One limitation of this work includes the absence of test-retest data to assess the intra-subject reproducibility of our quantitative measurements, which would be particularly useful to determine the accuracy with which we will be able to assess small changes in tau deposition at early stages of the disease, in response to therapy or for statistical or longitudinal analyses. However, we found relatively low variability in V_T estimates measured accross CTRL subjects compared to the wide range of V_T values measured in the MCI/AD group. These results suggest that test-retest variability would likely be low, at least in CTRLs, in view of the wide dynamic range of [¹⁸F]MK6240 signal measured across MCI and AD subjects. Nonetheless, in regard to the fast metabolism of [¹⁸F]MK6240 discussed above, test-retest studies would be particularly informative in MCI/AD subjects presenting brain regions with high density of NFT. These studies would also be very valuable to assess the reproducibility of Logan DVR and MRTM2 using a fixed $\overline{{k^{\prime }}_2}$ value. Another limitation of the present study was the limited number of MCI/AD subjects with arterial blood sampling presenting very high DVR (DVR>3) (N=2), i.e. where we observed some discrepancies between the outcomes of the different quantification methods.

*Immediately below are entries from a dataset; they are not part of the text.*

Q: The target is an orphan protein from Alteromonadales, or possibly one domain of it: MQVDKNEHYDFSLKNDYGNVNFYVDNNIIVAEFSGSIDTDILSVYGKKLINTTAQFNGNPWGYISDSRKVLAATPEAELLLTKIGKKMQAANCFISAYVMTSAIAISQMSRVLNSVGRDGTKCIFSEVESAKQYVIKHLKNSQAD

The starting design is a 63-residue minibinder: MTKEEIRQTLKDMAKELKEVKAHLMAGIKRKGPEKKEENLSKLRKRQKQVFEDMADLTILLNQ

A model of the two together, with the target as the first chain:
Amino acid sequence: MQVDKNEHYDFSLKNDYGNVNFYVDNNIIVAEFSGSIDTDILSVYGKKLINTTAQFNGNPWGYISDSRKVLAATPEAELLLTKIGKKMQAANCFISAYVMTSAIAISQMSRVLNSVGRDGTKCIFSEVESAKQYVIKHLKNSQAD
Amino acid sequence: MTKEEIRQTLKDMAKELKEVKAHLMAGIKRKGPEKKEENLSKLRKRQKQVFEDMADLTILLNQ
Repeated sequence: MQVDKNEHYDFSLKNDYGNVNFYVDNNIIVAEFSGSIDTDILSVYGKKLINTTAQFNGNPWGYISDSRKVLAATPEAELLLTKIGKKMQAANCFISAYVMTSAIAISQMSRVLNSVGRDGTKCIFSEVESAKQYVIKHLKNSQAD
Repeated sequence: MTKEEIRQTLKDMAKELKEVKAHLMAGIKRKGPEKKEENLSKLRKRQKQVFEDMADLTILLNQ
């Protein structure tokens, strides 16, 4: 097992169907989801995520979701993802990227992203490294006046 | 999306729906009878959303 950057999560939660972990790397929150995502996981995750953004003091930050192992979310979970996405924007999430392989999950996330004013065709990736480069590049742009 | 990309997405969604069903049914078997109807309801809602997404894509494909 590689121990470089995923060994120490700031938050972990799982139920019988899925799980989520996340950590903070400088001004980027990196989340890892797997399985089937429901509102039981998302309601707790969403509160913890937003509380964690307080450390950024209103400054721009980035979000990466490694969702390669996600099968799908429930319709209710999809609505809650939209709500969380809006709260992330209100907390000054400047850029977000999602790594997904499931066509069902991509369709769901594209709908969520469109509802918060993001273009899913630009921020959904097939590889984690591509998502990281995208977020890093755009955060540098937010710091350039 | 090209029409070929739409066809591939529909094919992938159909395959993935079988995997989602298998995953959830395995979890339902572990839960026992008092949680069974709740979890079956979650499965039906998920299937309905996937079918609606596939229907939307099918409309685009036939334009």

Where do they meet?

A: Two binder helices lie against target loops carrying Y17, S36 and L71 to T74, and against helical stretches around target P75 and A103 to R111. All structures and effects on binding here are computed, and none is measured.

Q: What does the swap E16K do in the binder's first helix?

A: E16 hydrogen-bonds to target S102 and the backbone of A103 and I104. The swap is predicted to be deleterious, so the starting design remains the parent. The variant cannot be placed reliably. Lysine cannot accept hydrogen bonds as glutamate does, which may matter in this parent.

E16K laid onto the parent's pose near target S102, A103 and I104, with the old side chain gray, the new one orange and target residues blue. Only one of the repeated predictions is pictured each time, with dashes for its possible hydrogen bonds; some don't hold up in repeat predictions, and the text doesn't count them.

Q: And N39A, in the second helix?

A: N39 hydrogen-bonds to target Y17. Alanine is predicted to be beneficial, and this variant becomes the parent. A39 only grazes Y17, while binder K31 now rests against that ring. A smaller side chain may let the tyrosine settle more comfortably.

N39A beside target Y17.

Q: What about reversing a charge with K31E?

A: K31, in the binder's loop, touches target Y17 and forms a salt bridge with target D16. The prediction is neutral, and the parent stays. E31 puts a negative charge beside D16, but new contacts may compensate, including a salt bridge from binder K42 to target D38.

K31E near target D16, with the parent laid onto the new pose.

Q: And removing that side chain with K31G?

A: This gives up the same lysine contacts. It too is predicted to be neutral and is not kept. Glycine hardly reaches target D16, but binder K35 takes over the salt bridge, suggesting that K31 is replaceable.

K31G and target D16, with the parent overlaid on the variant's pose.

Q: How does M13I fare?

In conclusion, [¹⁸F]MK6240 seems to exhibit exquisite affinity for NFT and consequently demonstrated a wide dynamic range of uptake in MCI/AD subjects as compared to CTRLs. However, measurement of parent in plasma showed fast metabolism with little radioactivity in the parent form after 60 minutes, which is a potential concern for accurate quantification of tau aggregates using blood-based methods. For all subjects, the preferred compartmental model was a reversible two-tissue model with the vascular contribution included as a model parameter (2T4k1v). Despite not being very stable in time, the blood-based Logan and MA1 graphical methods resulted in good agreement with 2T4k1v for the estimation of V_T when using a 40-min t* and the full duration of the PET measurements. Reference region-based methods correlated strongly with the full compartment analysis but underestimated DVR_2T4k1v at DVR >3. Therefore, caution should be applied when using simplified methods to such data sets and in quantitative interpretation of corresponding outcomes. Moreover, in very high binding regions/subjects, SUVR was still increasing at 135 min making this simplified method sensitive to uptake time variation. In light of this observation, studies using late SUVR as a quantitative outcome will require adhering strictly to a static imaging time window.